Exercise material ->
-.-.-

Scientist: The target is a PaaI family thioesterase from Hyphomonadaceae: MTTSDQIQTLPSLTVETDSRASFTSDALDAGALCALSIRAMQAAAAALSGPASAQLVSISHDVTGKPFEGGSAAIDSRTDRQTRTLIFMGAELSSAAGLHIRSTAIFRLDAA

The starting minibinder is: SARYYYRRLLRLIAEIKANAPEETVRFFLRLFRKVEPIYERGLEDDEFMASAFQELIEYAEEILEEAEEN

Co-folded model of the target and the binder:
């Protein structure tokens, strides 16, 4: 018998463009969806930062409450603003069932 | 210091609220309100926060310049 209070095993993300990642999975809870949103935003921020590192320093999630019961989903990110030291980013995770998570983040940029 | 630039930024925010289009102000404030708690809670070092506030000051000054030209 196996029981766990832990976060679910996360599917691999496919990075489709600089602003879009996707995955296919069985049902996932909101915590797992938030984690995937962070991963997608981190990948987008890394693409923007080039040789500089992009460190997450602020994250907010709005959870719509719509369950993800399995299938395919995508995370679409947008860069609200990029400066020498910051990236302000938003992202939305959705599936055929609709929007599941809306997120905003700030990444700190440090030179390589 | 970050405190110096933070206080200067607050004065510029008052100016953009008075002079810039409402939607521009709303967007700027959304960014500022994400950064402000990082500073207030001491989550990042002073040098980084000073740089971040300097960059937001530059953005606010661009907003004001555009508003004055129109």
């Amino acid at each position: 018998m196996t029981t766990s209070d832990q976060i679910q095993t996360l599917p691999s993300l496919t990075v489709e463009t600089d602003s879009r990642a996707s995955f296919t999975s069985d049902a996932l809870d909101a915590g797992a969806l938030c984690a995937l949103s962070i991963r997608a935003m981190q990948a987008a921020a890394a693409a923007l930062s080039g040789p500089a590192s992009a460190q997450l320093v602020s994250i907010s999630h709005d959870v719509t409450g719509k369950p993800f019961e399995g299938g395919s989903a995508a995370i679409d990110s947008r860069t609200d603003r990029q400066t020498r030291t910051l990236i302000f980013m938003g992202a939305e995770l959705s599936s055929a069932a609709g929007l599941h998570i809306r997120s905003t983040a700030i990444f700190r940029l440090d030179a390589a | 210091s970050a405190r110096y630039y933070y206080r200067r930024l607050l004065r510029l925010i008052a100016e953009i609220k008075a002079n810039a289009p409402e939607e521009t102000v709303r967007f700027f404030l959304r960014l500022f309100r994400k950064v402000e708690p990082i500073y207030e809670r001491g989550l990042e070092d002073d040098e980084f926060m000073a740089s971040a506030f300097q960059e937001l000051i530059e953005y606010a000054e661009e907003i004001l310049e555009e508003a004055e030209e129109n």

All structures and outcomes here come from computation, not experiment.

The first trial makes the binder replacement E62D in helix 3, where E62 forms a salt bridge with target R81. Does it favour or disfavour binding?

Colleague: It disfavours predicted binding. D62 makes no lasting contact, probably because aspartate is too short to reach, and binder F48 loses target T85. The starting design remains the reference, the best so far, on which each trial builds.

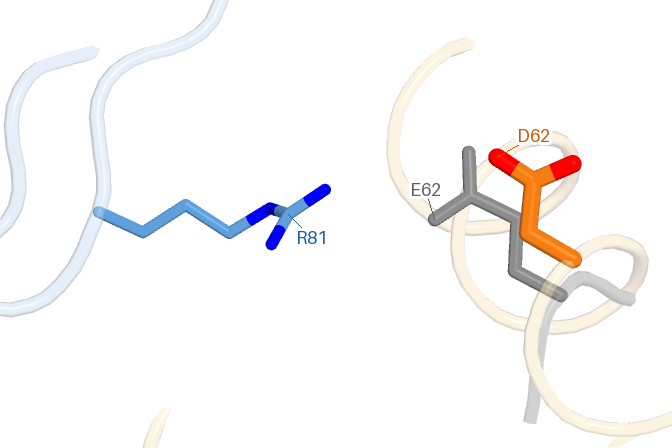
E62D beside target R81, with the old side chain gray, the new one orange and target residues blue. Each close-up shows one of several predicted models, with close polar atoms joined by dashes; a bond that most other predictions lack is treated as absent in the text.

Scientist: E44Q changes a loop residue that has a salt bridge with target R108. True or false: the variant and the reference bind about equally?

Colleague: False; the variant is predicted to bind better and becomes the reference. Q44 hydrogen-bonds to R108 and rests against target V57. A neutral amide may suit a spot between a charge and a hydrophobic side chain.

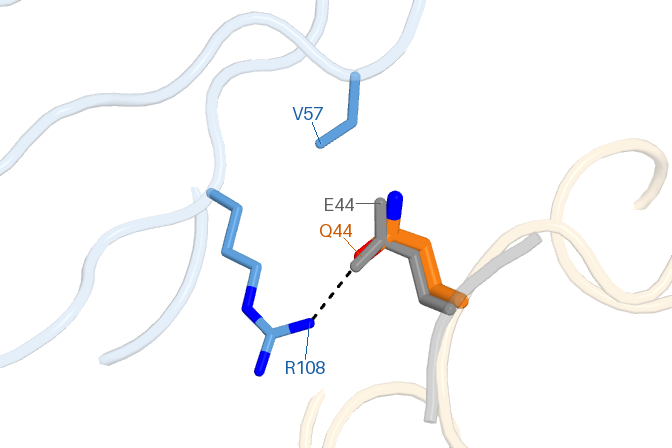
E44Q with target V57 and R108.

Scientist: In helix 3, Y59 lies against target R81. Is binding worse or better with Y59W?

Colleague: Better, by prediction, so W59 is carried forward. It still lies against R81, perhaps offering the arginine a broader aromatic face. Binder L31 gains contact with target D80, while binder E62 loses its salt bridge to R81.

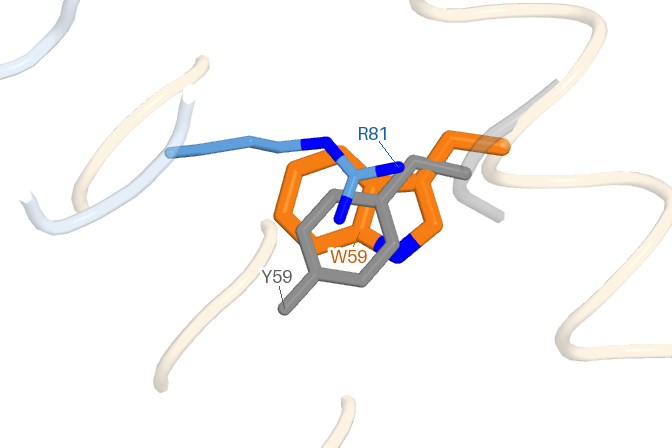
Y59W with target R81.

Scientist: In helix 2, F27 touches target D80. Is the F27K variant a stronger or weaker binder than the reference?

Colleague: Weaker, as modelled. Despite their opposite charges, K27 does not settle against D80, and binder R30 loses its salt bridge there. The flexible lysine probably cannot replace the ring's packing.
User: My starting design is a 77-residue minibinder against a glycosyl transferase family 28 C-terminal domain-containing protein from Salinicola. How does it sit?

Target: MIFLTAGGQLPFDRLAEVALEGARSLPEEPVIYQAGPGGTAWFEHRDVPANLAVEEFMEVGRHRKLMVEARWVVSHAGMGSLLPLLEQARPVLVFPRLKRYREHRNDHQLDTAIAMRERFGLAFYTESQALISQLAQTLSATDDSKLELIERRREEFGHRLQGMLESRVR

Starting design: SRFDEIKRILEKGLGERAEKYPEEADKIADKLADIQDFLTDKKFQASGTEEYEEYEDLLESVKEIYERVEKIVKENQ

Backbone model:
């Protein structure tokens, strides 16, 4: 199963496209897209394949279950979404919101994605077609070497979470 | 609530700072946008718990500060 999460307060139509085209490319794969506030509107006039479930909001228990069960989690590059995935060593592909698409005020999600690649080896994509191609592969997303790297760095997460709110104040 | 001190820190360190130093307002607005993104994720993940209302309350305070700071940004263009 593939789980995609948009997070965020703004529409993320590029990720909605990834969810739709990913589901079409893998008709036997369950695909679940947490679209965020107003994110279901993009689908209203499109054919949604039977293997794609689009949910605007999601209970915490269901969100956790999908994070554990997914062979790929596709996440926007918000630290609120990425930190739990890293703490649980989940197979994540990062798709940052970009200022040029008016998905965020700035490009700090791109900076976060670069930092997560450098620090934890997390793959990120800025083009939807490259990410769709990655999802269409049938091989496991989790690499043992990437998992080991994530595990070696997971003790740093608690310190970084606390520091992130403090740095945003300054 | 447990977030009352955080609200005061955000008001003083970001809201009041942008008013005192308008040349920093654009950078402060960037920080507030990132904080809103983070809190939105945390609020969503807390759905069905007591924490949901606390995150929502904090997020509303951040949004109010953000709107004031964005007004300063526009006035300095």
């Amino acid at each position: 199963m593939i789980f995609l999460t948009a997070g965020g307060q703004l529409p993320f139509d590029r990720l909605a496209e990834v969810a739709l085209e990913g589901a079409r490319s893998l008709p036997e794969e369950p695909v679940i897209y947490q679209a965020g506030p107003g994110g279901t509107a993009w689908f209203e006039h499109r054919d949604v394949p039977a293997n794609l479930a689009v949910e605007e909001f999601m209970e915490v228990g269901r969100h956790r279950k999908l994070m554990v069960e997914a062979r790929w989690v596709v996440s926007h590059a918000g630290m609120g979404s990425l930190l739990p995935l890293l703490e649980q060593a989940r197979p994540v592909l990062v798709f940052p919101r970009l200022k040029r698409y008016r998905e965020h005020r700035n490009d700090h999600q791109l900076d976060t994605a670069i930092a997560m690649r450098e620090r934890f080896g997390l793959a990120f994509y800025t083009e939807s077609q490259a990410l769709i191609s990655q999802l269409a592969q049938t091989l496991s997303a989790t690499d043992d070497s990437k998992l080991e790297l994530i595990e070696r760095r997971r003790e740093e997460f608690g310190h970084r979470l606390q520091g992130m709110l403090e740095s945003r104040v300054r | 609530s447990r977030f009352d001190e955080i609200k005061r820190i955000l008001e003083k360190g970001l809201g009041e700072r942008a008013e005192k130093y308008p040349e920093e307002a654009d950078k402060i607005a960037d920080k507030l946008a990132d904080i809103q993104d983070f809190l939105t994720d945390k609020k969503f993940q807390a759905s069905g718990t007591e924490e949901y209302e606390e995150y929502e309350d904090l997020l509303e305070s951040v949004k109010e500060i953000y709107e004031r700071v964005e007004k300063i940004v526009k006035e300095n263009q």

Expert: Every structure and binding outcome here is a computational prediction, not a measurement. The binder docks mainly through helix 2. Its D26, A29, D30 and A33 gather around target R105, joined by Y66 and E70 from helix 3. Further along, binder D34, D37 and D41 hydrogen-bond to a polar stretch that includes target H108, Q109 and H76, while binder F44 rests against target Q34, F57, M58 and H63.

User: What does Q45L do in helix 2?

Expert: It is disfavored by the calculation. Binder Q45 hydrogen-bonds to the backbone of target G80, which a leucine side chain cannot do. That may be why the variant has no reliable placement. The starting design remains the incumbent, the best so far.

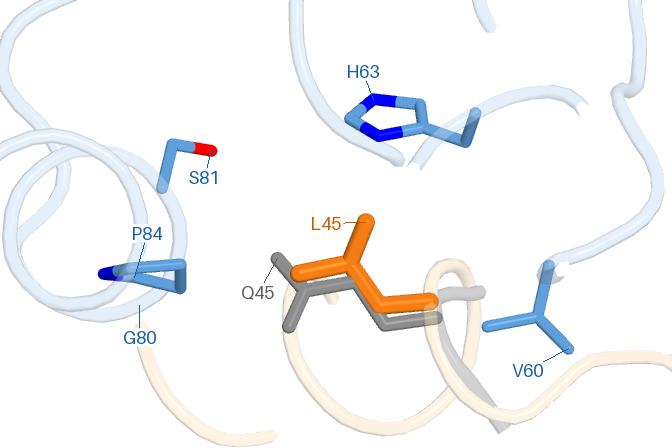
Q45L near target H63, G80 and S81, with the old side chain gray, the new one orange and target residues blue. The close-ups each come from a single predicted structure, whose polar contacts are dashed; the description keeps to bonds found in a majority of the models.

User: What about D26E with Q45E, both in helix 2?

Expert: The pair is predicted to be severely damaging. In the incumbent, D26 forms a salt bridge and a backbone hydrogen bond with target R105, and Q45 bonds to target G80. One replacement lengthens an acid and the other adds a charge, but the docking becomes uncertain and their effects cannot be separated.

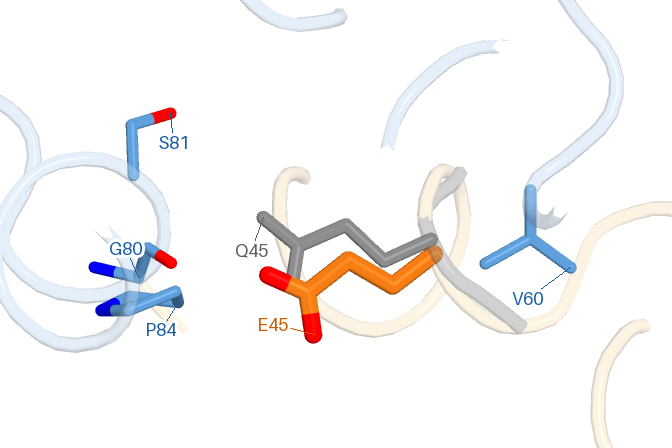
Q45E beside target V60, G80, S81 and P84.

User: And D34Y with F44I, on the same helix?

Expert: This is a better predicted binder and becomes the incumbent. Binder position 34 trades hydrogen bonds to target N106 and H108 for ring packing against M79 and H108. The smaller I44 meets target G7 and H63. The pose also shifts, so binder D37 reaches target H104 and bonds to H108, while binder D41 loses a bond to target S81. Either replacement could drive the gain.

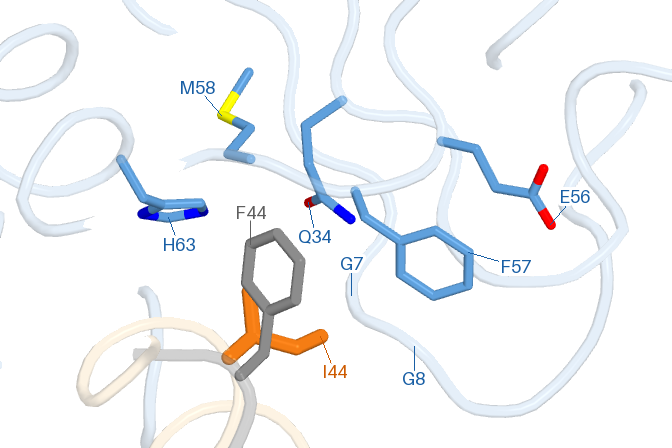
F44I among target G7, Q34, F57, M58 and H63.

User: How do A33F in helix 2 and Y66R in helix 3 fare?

-.-.-

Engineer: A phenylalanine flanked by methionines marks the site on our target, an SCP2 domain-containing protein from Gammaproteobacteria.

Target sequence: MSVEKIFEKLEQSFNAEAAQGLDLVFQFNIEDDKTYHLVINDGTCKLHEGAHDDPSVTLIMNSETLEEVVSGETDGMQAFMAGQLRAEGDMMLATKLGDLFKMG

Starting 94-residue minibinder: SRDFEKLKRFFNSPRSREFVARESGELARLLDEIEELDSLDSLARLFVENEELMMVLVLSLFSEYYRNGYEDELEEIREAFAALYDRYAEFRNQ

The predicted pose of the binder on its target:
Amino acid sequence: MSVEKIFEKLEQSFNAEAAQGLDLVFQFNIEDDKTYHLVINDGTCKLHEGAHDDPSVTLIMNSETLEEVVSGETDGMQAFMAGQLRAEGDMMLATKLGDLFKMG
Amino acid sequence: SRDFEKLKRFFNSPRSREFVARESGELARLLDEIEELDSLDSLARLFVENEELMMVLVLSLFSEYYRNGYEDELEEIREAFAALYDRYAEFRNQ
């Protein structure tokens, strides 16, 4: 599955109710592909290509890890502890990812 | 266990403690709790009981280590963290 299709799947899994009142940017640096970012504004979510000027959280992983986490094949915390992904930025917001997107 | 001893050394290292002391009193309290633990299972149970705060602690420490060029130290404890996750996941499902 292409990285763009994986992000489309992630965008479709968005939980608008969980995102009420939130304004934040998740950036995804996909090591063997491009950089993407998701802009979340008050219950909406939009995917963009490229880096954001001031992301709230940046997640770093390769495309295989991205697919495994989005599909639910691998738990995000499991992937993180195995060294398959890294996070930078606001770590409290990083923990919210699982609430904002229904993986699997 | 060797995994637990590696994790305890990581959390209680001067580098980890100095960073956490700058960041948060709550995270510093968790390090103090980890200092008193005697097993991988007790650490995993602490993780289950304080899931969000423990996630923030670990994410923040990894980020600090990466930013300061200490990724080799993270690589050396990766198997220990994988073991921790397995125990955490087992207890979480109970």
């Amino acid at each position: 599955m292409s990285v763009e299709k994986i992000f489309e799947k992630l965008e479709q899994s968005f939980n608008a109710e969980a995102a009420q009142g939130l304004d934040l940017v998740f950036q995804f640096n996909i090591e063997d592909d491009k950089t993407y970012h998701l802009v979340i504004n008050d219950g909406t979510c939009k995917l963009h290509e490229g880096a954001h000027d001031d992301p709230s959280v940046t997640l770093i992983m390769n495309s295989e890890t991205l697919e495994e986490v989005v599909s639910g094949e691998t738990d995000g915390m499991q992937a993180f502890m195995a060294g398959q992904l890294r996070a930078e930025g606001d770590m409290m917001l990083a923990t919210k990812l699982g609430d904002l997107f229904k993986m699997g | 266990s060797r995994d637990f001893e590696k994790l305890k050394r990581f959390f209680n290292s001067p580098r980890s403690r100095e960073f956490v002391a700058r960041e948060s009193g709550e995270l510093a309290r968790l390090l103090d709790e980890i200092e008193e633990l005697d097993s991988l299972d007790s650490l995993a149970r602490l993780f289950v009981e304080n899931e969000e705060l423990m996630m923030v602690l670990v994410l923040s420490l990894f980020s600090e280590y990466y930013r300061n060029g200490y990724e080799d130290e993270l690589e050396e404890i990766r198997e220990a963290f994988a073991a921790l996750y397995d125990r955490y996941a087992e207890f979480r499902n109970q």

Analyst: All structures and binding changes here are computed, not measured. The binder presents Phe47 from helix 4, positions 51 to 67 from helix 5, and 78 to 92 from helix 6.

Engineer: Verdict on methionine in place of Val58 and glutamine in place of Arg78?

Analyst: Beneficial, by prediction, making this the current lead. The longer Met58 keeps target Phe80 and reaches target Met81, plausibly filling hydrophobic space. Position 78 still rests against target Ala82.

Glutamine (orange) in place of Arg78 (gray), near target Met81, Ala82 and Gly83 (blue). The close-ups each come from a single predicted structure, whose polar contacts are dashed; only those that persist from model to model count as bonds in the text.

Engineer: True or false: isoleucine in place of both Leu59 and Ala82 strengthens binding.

-.-.-

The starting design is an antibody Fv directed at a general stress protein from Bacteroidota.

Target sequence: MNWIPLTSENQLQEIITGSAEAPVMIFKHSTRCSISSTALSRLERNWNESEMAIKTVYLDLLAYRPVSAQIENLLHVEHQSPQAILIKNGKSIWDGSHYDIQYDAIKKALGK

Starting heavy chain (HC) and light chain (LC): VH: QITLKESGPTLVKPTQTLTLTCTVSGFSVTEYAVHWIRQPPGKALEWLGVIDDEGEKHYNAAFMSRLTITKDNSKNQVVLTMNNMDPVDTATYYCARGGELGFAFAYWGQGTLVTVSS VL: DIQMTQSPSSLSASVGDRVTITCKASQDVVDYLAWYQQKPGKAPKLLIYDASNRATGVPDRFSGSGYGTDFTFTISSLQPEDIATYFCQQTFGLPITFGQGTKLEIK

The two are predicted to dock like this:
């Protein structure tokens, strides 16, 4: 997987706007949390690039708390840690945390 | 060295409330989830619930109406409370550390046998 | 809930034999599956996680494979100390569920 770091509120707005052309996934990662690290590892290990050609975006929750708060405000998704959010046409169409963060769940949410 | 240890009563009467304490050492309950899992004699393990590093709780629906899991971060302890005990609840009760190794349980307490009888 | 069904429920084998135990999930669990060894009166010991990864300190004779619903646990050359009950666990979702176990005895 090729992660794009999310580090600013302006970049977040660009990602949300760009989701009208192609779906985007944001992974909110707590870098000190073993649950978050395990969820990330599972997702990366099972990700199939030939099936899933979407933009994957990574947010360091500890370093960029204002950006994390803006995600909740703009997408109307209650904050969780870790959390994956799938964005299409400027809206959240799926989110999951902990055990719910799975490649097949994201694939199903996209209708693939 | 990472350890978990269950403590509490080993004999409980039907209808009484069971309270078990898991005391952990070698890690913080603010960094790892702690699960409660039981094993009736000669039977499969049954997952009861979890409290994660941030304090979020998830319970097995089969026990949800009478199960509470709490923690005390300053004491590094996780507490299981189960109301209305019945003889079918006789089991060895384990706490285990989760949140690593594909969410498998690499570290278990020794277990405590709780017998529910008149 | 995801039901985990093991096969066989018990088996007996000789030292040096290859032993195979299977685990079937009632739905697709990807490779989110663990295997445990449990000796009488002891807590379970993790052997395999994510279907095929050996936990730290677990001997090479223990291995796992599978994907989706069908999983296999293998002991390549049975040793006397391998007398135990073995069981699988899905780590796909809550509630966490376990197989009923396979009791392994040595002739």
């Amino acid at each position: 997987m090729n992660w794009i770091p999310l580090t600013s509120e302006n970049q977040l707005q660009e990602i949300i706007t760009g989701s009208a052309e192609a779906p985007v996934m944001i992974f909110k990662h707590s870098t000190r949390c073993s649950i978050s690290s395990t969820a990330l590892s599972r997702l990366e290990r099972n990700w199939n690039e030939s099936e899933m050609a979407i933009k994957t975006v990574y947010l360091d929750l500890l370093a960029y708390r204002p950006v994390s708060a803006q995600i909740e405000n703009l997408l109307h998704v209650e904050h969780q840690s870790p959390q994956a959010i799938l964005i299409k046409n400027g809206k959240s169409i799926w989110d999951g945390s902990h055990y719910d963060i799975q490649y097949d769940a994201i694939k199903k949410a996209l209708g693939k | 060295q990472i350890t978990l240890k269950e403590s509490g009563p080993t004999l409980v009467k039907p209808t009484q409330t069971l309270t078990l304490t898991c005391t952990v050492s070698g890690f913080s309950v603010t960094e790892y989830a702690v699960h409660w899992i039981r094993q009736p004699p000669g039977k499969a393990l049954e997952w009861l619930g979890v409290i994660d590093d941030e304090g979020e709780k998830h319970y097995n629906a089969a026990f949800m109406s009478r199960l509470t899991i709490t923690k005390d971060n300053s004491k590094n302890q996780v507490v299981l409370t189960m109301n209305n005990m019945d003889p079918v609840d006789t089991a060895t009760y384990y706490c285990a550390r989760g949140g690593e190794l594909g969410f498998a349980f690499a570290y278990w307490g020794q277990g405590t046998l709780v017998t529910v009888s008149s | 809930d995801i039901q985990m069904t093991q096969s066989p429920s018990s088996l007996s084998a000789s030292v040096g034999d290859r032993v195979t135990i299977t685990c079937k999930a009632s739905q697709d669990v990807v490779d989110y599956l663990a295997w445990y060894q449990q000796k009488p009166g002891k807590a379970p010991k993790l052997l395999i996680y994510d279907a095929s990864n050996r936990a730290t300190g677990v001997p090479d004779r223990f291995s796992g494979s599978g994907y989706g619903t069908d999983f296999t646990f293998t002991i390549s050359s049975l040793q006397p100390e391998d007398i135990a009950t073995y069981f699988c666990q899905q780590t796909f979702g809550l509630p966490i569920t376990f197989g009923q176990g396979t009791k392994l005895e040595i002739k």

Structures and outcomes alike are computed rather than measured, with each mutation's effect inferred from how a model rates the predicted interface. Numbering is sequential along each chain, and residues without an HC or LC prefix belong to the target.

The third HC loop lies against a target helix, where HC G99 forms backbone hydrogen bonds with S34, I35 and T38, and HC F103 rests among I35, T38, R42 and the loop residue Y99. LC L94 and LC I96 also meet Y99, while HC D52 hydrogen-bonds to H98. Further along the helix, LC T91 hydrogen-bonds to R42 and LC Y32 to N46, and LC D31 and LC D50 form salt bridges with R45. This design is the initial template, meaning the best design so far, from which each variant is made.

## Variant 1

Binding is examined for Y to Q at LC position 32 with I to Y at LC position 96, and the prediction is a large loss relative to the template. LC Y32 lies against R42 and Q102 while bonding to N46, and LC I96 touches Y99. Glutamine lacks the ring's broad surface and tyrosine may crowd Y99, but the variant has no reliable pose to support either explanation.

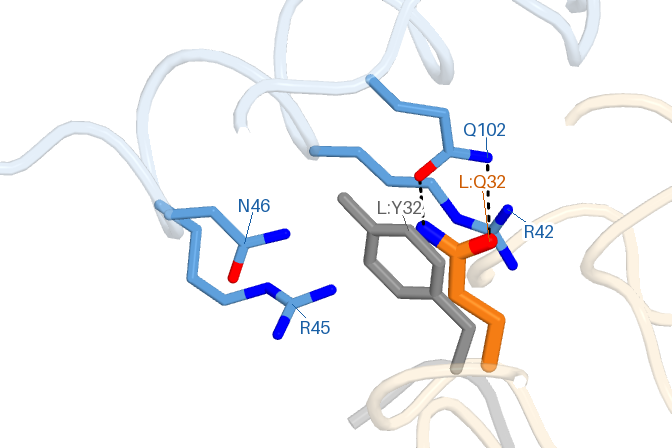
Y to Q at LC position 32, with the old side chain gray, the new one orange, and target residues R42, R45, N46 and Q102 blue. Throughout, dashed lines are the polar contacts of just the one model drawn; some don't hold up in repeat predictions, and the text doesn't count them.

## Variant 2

-.-.-

About this task -> Return exactly, and only, the lines above starting at the line that contains "Scientist: The target" and ending at the line that contains "Co-folded model of".

Final answer ->
Scientist: The target is a PaaI family thioesterase from Hyphomonadaceae: MTTSDQIQTLPSLTVETDSRASFTSDALDAGALCALSIRAMQAAAAALSGPASAQLVSISHDVTGKPFEGGSAAIDSRTDRQTRTLIFMGAELSSAAGLHIRSTAIFRLDAA

The starting minibinder is: SARYYYRRLLRLIAEIKANAPEETVRFFLRLFRKVEPIYERGLEDDEFMASAFQELIEYAEEILEEAEEN

Co-folded model of the target and the binder:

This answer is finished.